▸ Task
Quote every line of the data below as it stands, omitting pictures.

▸ Data to process
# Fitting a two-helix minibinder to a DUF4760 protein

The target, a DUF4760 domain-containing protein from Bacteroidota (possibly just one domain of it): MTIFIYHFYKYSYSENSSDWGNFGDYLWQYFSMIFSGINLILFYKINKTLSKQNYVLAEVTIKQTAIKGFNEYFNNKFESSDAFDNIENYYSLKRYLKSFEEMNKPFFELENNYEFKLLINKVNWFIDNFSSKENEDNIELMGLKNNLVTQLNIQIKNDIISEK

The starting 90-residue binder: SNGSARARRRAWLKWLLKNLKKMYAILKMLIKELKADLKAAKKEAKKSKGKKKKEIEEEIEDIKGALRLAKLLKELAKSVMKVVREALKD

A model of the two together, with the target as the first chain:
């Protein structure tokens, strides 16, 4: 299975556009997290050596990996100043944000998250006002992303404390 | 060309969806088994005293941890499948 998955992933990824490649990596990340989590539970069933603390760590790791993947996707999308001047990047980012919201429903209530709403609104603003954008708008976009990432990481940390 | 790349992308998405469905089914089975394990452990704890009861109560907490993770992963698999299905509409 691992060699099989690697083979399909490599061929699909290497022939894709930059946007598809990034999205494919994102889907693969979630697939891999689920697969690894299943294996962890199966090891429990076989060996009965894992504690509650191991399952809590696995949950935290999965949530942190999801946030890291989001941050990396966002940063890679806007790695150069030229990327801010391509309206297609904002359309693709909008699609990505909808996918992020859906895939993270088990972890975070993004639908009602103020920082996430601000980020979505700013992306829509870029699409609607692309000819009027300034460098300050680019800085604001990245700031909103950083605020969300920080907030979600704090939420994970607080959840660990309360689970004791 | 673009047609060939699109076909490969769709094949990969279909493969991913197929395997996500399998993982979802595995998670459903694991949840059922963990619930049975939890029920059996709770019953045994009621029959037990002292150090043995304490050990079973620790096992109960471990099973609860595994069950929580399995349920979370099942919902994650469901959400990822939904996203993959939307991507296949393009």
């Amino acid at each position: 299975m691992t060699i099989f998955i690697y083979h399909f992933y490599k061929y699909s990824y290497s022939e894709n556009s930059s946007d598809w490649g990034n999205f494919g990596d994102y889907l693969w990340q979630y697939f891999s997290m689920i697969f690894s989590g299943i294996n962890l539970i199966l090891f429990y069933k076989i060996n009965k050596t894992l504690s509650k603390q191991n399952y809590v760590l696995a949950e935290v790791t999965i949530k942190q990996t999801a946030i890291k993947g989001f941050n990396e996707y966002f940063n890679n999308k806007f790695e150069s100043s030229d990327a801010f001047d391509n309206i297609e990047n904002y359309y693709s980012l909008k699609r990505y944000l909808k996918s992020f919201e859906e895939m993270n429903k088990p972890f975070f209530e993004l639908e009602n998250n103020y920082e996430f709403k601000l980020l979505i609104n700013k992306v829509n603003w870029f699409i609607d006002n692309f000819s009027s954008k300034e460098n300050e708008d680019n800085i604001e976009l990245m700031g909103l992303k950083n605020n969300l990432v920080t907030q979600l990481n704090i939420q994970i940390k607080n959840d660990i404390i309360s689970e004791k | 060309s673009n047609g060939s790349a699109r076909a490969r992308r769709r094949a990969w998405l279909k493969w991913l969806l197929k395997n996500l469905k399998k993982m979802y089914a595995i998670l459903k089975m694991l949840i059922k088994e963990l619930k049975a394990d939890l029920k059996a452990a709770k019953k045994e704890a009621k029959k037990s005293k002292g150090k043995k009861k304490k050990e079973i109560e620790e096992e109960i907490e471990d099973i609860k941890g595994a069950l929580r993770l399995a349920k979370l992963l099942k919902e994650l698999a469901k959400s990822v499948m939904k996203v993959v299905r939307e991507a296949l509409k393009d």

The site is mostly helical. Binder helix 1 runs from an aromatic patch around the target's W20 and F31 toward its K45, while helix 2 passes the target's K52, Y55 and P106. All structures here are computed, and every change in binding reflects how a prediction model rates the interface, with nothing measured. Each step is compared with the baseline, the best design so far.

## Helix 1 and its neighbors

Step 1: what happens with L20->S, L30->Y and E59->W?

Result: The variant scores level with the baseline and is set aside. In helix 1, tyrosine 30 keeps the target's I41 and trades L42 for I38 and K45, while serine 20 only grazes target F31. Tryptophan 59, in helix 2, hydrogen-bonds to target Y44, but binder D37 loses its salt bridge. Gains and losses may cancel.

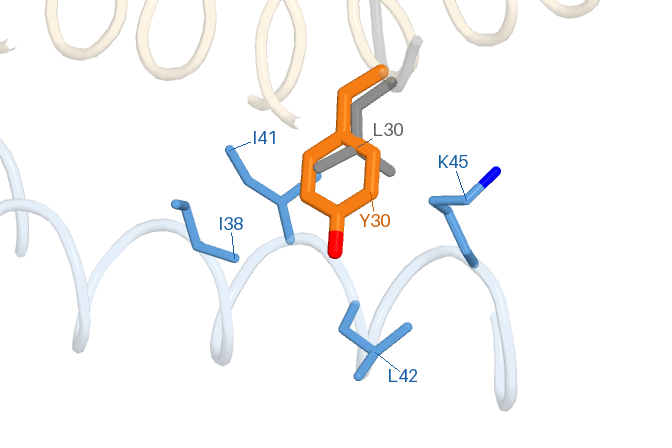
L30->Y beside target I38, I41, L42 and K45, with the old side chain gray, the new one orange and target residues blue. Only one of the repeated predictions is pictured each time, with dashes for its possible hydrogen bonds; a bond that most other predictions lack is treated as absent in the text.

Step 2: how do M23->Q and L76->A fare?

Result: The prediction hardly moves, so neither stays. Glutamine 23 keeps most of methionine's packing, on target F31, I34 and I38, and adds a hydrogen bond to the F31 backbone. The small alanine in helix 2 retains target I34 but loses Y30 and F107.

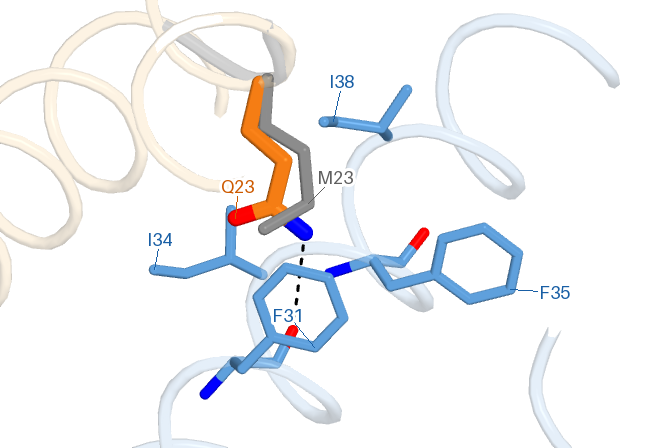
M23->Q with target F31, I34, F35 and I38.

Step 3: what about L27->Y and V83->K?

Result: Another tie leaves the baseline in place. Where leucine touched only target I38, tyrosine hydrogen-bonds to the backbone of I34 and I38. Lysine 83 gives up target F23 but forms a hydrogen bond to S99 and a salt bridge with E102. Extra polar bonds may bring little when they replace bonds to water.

▸ Solution for this problem
# Fitting a two-helix minibinder to a DUF4760 protein

The target, a DUF4760 domain-containing protein from Bacteroidota (possibly just one domain of it): MTIFIYHFYKYSYSENSSDWGNFGDYLWQYFSMIFSGINLILFYKINKTLSKQNYVLAEVTIKQTAIKGFNEYFNNKFESSDAFDNIENYYSLKRYLKSFEEMNKPFFELENNYEFKLLINKVNWFIDNFSSKENEDNIELMGLKNNLVTQLNIQIKNDIISEK

The starting 90-residue binder: SNGSARARRRAWLKWLLKNLKKMYAILKMLIKELKADLKAAKKEAKKSKGKKKKEIEEEIEDIKGALRLAKLLKELAKSVMKVVREALKD

A model of the two together, with the target as the first chain:
């Protein structure tokens, strides 16, 4: 299975556009997290050596990996100043944000998250006002992303404390 | 060309969806088994005293941890499948 998955992933990824490649990596990340989590539970069933603390760590790791993947996707999308001047990047980012919201429903209530709403609104603003954008708008976009990432990481940390 | 790349992308998405469905089914089975394990452990704890009861109560907490993770992963698999299905509409 691992060699099989690697083979399909490599061929699909290497022939894709930059946007598809990034999205494919994102889907693969979630697939891999689920697969690894299943294996962890199966090891429990076989060996009965894992504690509650191991399952809590696995949950935290999965949530942190999801946030890291989001941050990396966002940063890679806007790695150069030229990327801010391509309206297609904002359309693709909008699609990505909808996918992020859906895939993270088990972890975070993004639908009602103020920082996430601000980020979505700013992306829509870029699409609607692309000819009027300034460098300050680019800085604001990245700031909103950083605020969300920080907030979600704090939420994970607080959840660990309360689970004791 | 673009047609060939699109076909490969769709094949990969279909493969991913197929395997996500399998993982979802595995998670459903694991949840059922963990619930049975939890029920059996709770019953045994009621029959037990002292150090043995304490050990079973620790096992109960471990099973609860595994069950929580399995349920979370099942919902994650469901959400990822939904996203993959939307991507296949393009």
């Amino acid at each position: 299975m691992t060699i099989f998955i690697y083979h399909f992933y490599k061929y699909s990824y290497s022939e894709n556009s930059s946007d598809w490649g990034n999205f494919g990596d994102y889907l693969w990340q979630y697939f891999s997290m689920i697969f690894s989590g299943i294996n962890l539970i199966l090891f429990y069933k076989i060996n009965k050596t894992l504690s509650k603390q191991n399952y809590v760590l696995a949950e935290v790791t999965i949530k942190q990996t999801a946030i890291k993947g989001f941050n990396e996707y966002f940063n890679n999308k806007f790695e150069s100043s030229d990327a801010f001047d391509n309206i297609e990047n904002y359309y693709s980012l909008k699609r990505y944000l909808k996918s992020f919201e859906e895939m993270n429903k088990p972890f975070f209530e993004l639908e009602n998250n103020y920082e996430f709403k601000l980020l979505i609104n700013k992306v829509n603003w870029f699409i609607d006002n692309f000819s009027s954008k300034e460098n300050e708008d680019n800085i604001e976009l990245m700031g909103l992303k950083n605020n969300l990432v920080t907030q979600l990481n704090i939420q994970i940390k607080n959840d660990i404390i309360s689970e004791k | 060309s673009n047609g060939s790349a699109r076909a490969r992308r769709r094949a990969w998405l279909k493969w991913l969806l197929k395997n996500l469905k399998k993982m979802y089914a595995i998670l459903k089975m694991l949840i059922k088994e963990l619930k049975a394990d939890l029920k059996a452990a709770k019953k045994e704890a009621k029959k037990s005293k002292g150090k043995k009861k304490k050990e079973i109560e620790e096992e109960i907490e471990d099973i609860k941890g595994a069950l929580r993770l399995a349920k979370l992963l099942k919902e994650l698999a469901k959400s990822v499948m939904k996203v993959v299905r939307e991507a296949l509409k393009d």

The site is mostly helical. Binder helix 1 runs from an aromatic patch around the target's W20 and F31 toward its K45, while helix 2 passes the target's K52, Y55 and P106. All structures here are computed, and every change in binding reflects how a prediction model rates the interface, with nothing measured. Each step is compared with the baseline, the best design so far.

## Helix 1 and its neighbors

Step 1: what happens with L20->S, L30->Y and E59->W?

Result: The variant scores level with the baseline and is set aside. In helix 1, tyrosine 30 keeps the target's I41 and trades L42 for I38 and K45, while serine 20 only grazes target F31. Tryptophan 59, in helix 2, hydrogen-bonds to target Y44, but binder D37 loses its salt bridge. Gains and losses may cancel.

L30->Y beside target I38, I41, L42 and K45, with the old side chain gray, the new one orange and target residues blue. Only one of the repeated predictions is pictured each time, with dashes for its possible hydrogen bonds; a bond that most other predictions lack is treated as absent in the text.

Step 2: how do M23->Q and L76->A fare?

Result: The prediction hardly moves, so neither stays. Glutamine 23 keeps most of methionine's packing, on target F31, I34 and I38, and adds a hydrogen bond to the F31 backbone. The small alanine in helix 2 retains target I34 but loses Y30 and F107.

M23->Q with target F31, I34, F35 and I38.

Step 3: what about L27->Y and V83->K?

Result: Another tie leaves the baseline in place. Where leucine touched only target I38, tyrosine hydrogen-bonds to the backbone of I34 and I38. Lysine 83 gives up target F23 but forms a hydrogen bond to S99 and a salt bridge with E102. Extra polar bonds may bring little when they replace bonds to water.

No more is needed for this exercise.